Prompt: Write the data out again, character for character, with no images.

Study material:

______________________________

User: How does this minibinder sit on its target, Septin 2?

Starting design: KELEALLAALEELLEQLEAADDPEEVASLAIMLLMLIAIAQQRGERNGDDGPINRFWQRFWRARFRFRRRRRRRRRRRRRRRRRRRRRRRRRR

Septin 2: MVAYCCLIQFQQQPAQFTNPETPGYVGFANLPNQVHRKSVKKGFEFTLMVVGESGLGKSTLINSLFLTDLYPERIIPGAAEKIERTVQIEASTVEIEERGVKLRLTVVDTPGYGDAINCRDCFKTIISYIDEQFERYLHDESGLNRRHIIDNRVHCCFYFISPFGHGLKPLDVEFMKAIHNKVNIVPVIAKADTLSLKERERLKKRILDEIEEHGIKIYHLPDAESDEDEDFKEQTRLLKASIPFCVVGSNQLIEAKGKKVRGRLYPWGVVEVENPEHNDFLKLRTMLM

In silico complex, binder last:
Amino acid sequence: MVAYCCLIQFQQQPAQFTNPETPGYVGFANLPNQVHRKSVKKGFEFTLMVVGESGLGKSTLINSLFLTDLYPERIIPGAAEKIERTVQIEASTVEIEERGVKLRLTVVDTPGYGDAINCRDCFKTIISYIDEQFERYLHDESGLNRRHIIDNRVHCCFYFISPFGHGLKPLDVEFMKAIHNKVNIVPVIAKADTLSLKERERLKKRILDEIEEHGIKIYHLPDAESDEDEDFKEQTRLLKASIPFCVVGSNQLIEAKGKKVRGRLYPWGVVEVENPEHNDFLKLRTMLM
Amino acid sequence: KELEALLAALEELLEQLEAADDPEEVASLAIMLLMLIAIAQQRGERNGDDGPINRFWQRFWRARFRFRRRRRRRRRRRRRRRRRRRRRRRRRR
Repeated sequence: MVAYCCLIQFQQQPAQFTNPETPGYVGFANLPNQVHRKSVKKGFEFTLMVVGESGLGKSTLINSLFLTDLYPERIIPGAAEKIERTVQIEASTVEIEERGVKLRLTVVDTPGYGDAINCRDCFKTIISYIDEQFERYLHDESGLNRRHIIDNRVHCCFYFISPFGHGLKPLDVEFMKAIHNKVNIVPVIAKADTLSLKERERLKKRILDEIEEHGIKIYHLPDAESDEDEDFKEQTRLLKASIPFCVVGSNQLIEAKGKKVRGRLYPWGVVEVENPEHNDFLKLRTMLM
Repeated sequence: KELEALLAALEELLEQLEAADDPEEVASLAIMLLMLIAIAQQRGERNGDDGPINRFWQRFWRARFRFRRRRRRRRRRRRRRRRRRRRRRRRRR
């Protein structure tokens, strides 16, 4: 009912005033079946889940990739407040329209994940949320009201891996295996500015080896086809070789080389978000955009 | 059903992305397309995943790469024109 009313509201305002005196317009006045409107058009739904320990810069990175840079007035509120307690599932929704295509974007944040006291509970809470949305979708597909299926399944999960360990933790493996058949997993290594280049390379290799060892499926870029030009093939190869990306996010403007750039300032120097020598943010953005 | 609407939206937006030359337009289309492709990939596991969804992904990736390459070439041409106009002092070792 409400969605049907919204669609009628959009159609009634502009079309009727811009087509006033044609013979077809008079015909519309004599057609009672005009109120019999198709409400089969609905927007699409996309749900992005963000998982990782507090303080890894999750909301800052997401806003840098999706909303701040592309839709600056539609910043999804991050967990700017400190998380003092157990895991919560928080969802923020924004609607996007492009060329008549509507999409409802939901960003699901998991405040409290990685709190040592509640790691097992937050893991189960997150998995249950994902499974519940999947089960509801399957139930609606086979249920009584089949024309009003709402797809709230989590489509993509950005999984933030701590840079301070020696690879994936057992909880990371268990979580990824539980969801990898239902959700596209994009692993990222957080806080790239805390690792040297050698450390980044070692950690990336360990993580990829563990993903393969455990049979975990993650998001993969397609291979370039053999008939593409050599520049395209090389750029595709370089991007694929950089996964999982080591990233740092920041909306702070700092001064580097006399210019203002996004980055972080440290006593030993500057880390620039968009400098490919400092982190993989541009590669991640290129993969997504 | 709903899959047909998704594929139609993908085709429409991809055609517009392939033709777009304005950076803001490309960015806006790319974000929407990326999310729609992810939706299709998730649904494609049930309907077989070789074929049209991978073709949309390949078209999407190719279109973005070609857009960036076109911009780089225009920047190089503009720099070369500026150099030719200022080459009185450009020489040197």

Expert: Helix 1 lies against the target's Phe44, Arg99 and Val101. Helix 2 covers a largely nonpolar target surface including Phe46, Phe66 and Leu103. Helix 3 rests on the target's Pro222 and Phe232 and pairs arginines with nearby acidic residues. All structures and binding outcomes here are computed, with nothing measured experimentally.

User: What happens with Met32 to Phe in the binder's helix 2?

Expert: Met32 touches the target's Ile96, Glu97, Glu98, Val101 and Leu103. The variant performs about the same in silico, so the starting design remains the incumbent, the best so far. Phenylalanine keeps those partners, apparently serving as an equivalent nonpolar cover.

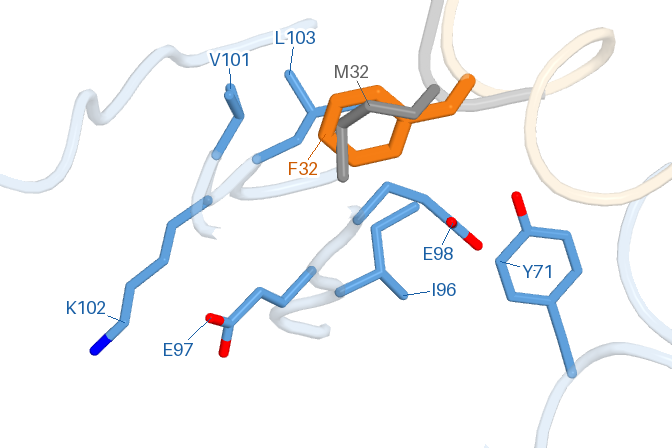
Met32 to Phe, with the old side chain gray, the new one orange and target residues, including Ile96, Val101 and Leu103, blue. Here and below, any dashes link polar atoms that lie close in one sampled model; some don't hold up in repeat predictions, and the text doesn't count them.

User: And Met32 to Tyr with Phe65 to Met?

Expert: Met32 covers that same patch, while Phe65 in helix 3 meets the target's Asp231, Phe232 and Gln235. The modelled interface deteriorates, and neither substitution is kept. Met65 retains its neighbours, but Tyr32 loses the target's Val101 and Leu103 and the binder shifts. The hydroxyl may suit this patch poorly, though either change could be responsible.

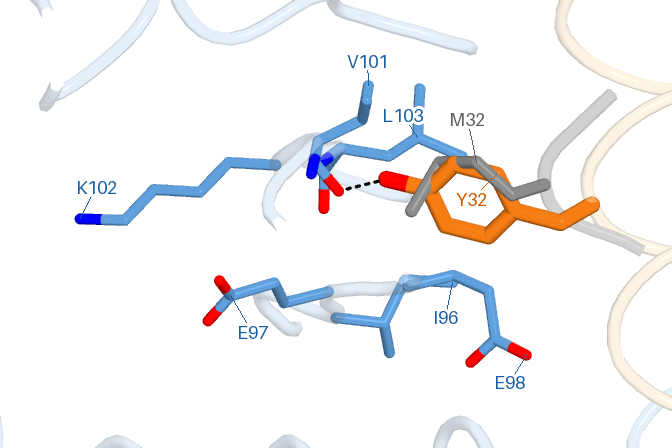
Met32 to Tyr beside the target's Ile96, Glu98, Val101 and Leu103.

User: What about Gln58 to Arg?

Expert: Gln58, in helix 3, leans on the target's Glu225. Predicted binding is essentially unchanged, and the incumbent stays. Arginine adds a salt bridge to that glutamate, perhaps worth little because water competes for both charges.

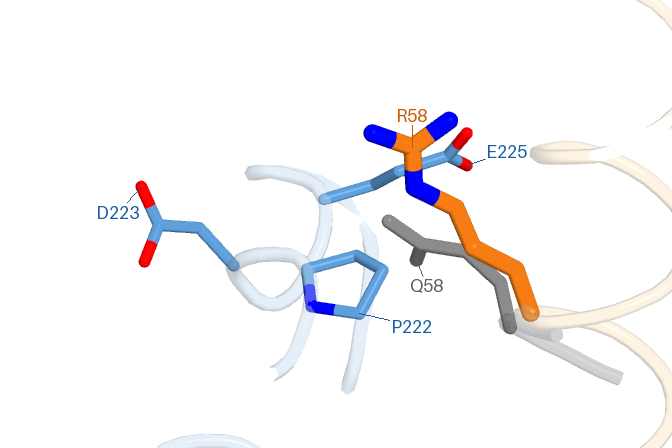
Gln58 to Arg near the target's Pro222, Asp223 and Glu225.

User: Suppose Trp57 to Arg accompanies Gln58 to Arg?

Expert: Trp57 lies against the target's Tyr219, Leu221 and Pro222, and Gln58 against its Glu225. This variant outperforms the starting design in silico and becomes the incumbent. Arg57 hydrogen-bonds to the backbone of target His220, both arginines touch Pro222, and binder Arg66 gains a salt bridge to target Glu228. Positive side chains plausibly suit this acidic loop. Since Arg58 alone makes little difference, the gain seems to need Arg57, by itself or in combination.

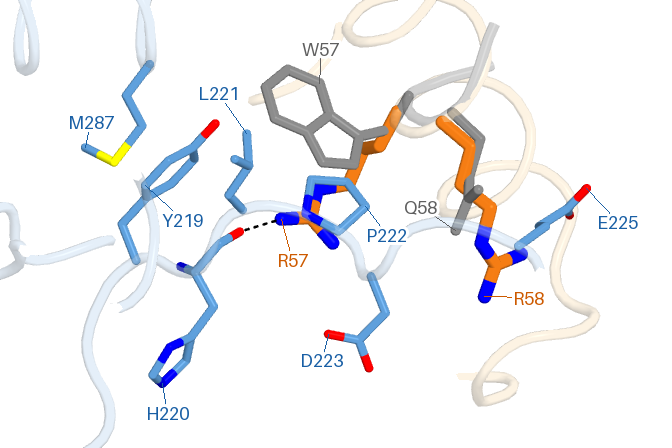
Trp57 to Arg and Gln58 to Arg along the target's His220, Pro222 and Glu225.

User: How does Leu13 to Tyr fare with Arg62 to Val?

______________________________

Final answer:
User: How does this minibinder sit on its target, Septin 2?

Starting design: KELEALLAALEELLEQLEAADDPEEVASLAIMLLMLIAIAQQRGERNGDDGPINRFWQRFWRARFRFRRRRRRRRRRRRRRRRRRRRRRRRRR

Septin 2: MVAYCCLIQFQQQPAQFTNPETPGYVGFANLPNQVHRKSVKKGFEFTLMVVGESGLGKSTLINSLFLTDLYPERIIPGAAEKIERTVQIEASTVEIEERGVKLRLTVVDTPGYGDAINCRDCFKTIISYIDEQFERYLHDESGLNRRHIIDNRVHCCFYFISPFGHGLKPLDVEFMKAIHNKVNIVPVIAKADTLSLKERERLKKRILDEIEEHGIKIYHLPDAESDEDEDFKEQTRLLKASIPFCVVGSNQLIEAKGKKVRGRLYPWGVVEVENPEHNDFLKLRTMLM

In silico complex, binder last:
Amino acid sequence: MVAYCCLIQFQQQPAQFTNPETPGYVGFANLPNQVHRKSVKKGFEFTLMVVGESGLGKSTLINSLFLTDLYPERIIPGAAEKIERTVQIEASTVEIEERGVKLRLTVVDTPGYGDAINCRDCFKTIISYIDEQFERYLHDESGLNRRHIIDNRVHCCFYFISPFGHGLKPLDVEFMKAIHNKVNIVPVIAKADTLSLKERERLKKRILDEIEEHGIKIYHLPDAESDEDEDFKEQTRLLKASIPFCVVGSNQLIEAKGKKVRGRLYPWGVVEVENPEHNDFLKLRTMLM
Amino acid sequence: KELEALLAALEELLEQLEAADDPEEVASLAIMLLMLIAIAQQRGERNGDDGPINRFWQRFWRARFRFRRRRRRRRRRRRRRRRRRRRRRRRRR
Repeated sequence: MVAYCCLIQFQQQPAQFTNPETPGYVGFANLPNQVHRKSVKKGFEFTLMVVGESGLGKSTLINSLFLTDLYPERIIPGAAEKIERTVQIEASTVEIEERGVKLRLTVVDTPGYGDAINCRDCFKTIISYIDEQFERYLHDESGLNRRHIIDNRVHCCFYFISPFGHGLKPLDVEFMKAIHNKVNIVPVIAKADTLSLKERERLKKRILDEIEEHGIKIYHLPDAESDEDEDFKEQTRLLKASIPFCVVGSNQLIEAKGKKVRGRLYPWGVVEVENPEHNDFLKLRTMLM
Repeated sequence: KELEALLAALEELLEQLEAADDPEEVASLAIMLLMLIAIAQQRGERNGDDGPINRFWQRFWRARFRFRRRRRRRRRRRRRRRRRRRRRRRRRR
């Protein structure tokens, strides 16, 4: 009912005033079946889940990739407040329209994940949320009201891996295996500015080896086809070789080389978000955009 | 059903992305397309995943790469024109 009313509201305002005196317009006045409107058009739904320990810069990175840079007035509120307690599932929704295509974007944040006291509970809470949305979708597909299926399944999960360990933790493996058949997993290594280049390379290799060892499926870029030009093939190869990306996010403007750039300032120097020598943010953005 | 609407939206937006030359337009289309492709990939596991969804992904990736390459070439041409106009002092070792 409400969605049907919204669609009628959009159609009634502009079309009727811009087509006033044609013979077809008079015909519309004599057609009672005009109120019999198709409400089969609905927007699409996309749900992005963000998982990782507090303080890894999750909301800052997401806003840098999706909303701040592309839709600056539609910043999804991050967990700017400190998380003092157990895991919560928080969802923020924004609607996007492009060329008549509507999409409802939901960003699901998991405040409290990685709190040592509640790691097992937050893991189960997150998995249950994902499974519940999947089960509801399957139930609606086979249920009584089949024309009003709402797809709230989590489509993509950005999984933030701590840079301070020696690879994936057992909880990371268990979580990824539980969801990898239902959700596209994009692993990222957080806080790239805390690792040297050698450390980044070692950690990336360990993580990829563990993903393969455990049979975990993650998001993969397609291979370039053999008939593409050599520049395209090389750029595709370089991007694929950089996964999982080591990233740092920041909306702070700092001064580097006399210019203002996004980055972080440290006593030993500057880390620039968009400098490919400092982190993989541009590669991640290129993969997504 | 709903899959047909998704594929139609993908085709429409991809055609517009392939033709777009304005950076803001490309960015806006790319974000929407990326999310729609992810939706299709998730649904494609049930309907077989070789074929049209991978073709949309390949078209999407190719279109973005070609857009960036076109911009780089225009920047190089503009720099070369500026150099030719200022080459009185450009020489040197």

Expert: Helix 1 lies against the target's Phe44, Arg99 and Val101. Helix 2 covers a largely nonpolar target surface including Phe46, Phe66 and Leu103. Helix 3 rests on the target's Pro222 and Phe232 and pairs arginines with nearby acidic residues. All structures and binding outcomes here are computed, with nothing measured experimentally.

User: What happens with Met32 to Phe in the binder's helix 2?

Expert: Met32 touches the target's Ile96, Glu97, Glu98, Val101 and Leu103. The variant performs about the same in silico, so the starting design remains the incumbent, the best so far. Phenylalanine keeps those partners, apparently serving as an equivalent nonpolar cover.

Met32 to Phe, with the old side chain gray, the new one orange and target residues, including Ile96, Val101 and Leu103, blue. Here and below, any dashes link polar atoms that lie close in one sampled model; some don't hold up in repeat predictions, and the text doesn't count them.

User: And Met32 to Tyr with Phe65 to Met?

Expert: Met32 covers that same patch, while Phe65 in helix 3 meets the target's Asp231, Phe232 and Gln235. The modelled interface deteriorates, and neither substitution is kept. Met65 retains its neighbours, but Tyr32 loses the target's Val101 and Leu103 and the binder shifts. The hydroxyl may suit this patch poorly, though either change could be responsible.

Met32 to Tyr beside the target's Ile96, Glu98, Val101 and Leu103.

User: What about Gln58 to Arg?

Expert: Gln58, in helix 3, leans on the target's Glu225. Predicted binding is essentially unchanged, and the incumbent stays. Arginine adds a salt bridge to that glutamate, perhaps worth little because water competes for both charges.

Gln58 to Arg near the target's Pro222, Asp223 and Glu225.

User: Suppose Trp57 to Arg accompanies Gln58 to Arg?

Expert: Trp57 lies against the target's Tyr219, Leu221 and Pro222, and Gln58 against its Glu225. This variant outperforms the starting design in silico and becomes the incumbent. Arg57 hydrogen-bonds to the backbone of target His220, both arginines touch Pro222, and binder Arg66 gains a salt bridge to target Glu228. Positive side chains plausibly suit this acidic loop. Since Arg58 alone makes little difference, the gain seems to need Arg57, by itself or in combination.

Trp57 to Arg and Gln58 to Arg along the target's His220, Pro222 and Glu225.

User: How does Leu13 to Tyr fare with Arg62 to Val?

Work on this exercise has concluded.